In the present work, we report the results of a systematic ab initio study of the thermo-elastic properties of δ-MH1.5 (M=Zr, Ti). This investigation serves three purposes: (i) Elucidate the fully anisotropic temperature dependent elastic constants of hydrides, (ii) address discrepancies in thermal expansion data reported in the literature and (iii) provide input data for thermodynamic-based phase-transformation modelling. Due to a reduced contribution from the vibrational free energy to the strain energy, in agreement with experimental observations we find that the temperature dependent stiffness of hydrides vary to a much lesser degree than the matrix.

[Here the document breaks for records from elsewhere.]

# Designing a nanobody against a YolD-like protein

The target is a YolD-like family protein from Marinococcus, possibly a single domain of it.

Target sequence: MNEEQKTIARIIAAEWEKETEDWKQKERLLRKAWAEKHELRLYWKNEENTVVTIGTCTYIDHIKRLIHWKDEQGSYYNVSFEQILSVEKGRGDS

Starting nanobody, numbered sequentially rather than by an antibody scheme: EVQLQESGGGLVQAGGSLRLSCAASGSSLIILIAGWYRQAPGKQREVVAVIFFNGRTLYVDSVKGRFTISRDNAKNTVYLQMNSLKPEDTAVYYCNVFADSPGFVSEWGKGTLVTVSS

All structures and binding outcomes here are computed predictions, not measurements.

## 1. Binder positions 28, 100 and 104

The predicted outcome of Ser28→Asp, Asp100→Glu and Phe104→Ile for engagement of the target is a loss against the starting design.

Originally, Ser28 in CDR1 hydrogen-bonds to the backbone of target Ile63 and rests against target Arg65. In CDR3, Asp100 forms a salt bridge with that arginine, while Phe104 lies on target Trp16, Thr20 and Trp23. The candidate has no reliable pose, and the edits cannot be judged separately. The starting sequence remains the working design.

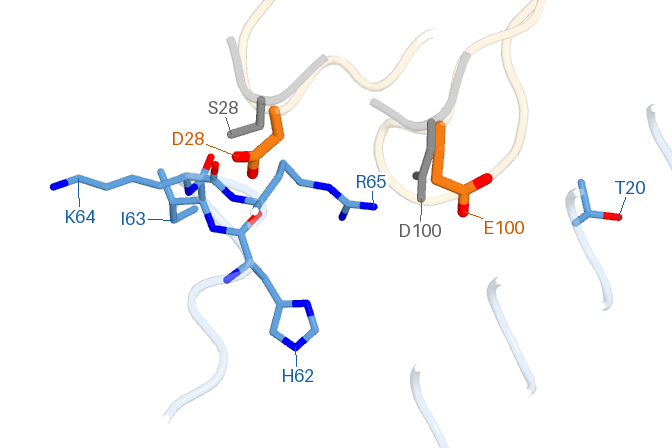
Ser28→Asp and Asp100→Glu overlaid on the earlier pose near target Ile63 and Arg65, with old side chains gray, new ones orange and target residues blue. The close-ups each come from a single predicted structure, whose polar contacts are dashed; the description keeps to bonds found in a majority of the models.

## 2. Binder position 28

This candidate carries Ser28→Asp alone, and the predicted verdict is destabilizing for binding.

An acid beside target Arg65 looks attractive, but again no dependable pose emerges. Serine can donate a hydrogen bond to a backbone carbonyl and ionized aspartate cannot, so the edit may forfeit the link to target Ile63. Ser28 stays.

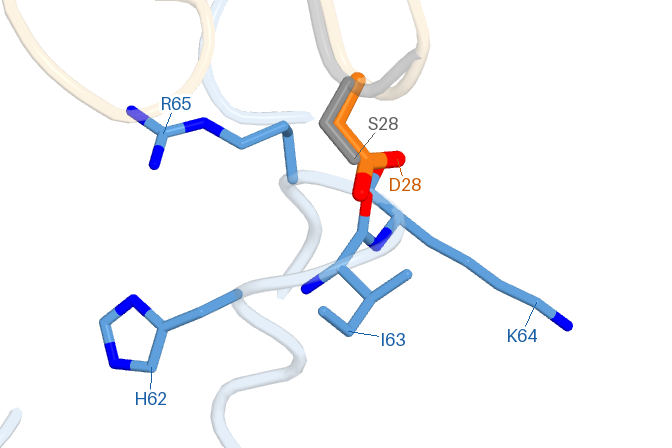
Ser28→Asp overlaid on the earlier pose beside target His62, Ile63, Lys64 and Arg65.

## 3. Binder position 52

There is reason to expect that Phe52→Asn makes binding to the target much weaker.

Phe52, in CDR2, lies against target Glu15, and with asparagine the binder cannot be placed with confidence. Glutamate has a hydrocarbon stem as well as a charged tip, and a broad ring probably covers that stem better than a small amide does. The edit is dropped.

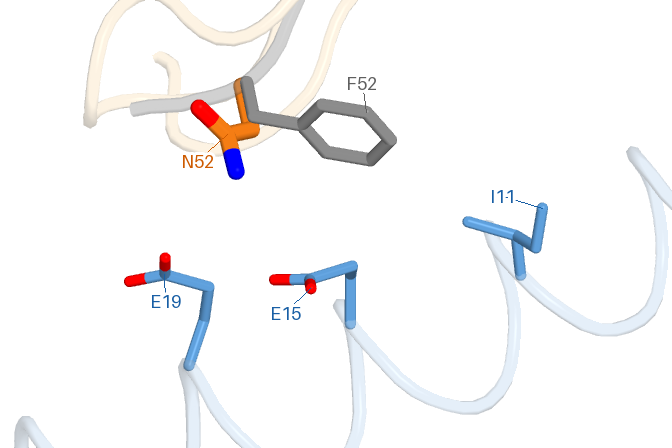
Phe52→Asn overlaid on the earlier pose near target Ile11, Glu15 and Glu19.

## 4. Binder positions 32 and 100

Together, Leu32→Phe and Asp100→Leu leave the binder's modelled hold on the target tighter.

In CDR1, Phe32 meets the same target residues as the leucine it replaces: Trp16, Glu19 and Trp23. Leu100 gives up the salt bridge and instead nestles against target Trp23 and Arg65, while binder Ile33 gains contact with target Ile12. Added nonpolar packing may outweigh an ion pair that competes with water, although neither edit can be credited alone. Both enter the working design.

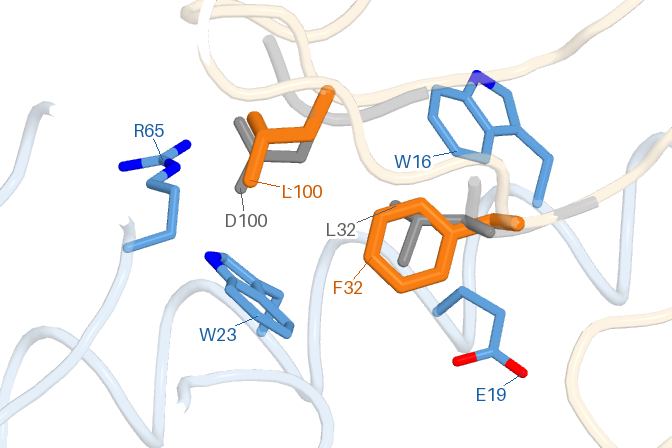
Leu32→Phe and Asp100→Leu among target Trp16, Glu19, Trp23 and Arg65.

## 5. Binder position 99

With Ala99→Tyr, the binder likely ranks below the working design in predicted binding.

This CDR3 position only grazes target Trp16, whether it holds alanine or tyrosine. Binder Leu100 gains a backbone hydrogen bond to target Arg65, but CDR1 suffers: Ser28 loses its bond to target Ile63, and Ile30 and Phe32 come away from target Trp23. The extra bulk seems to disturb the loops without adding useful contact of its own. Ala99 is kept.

For δ-ZrH1.5, we further find that Zener’s anisotropy ratio varies with temperature. Regarding the linear thermal expansion, our results indicate that it is highly temperature dependent. With the exception of a few outliers, our DFT data concurs well with experimental data, if the temperature range over which it was measured is taken into account. [Display omitted] •We investigate the thermal expansion and elastic properties of δ-hydrides with DFT.•The elastic constants do not vary significantly with temperature.•Zener’s anisotropic ratio is temperature dependent for δ-ZrHx, but not for δ-TiHx.•The thermal expansion coefficient varies significantly with temperature.•Experimentally observed variations in the thermal expansion are discussed.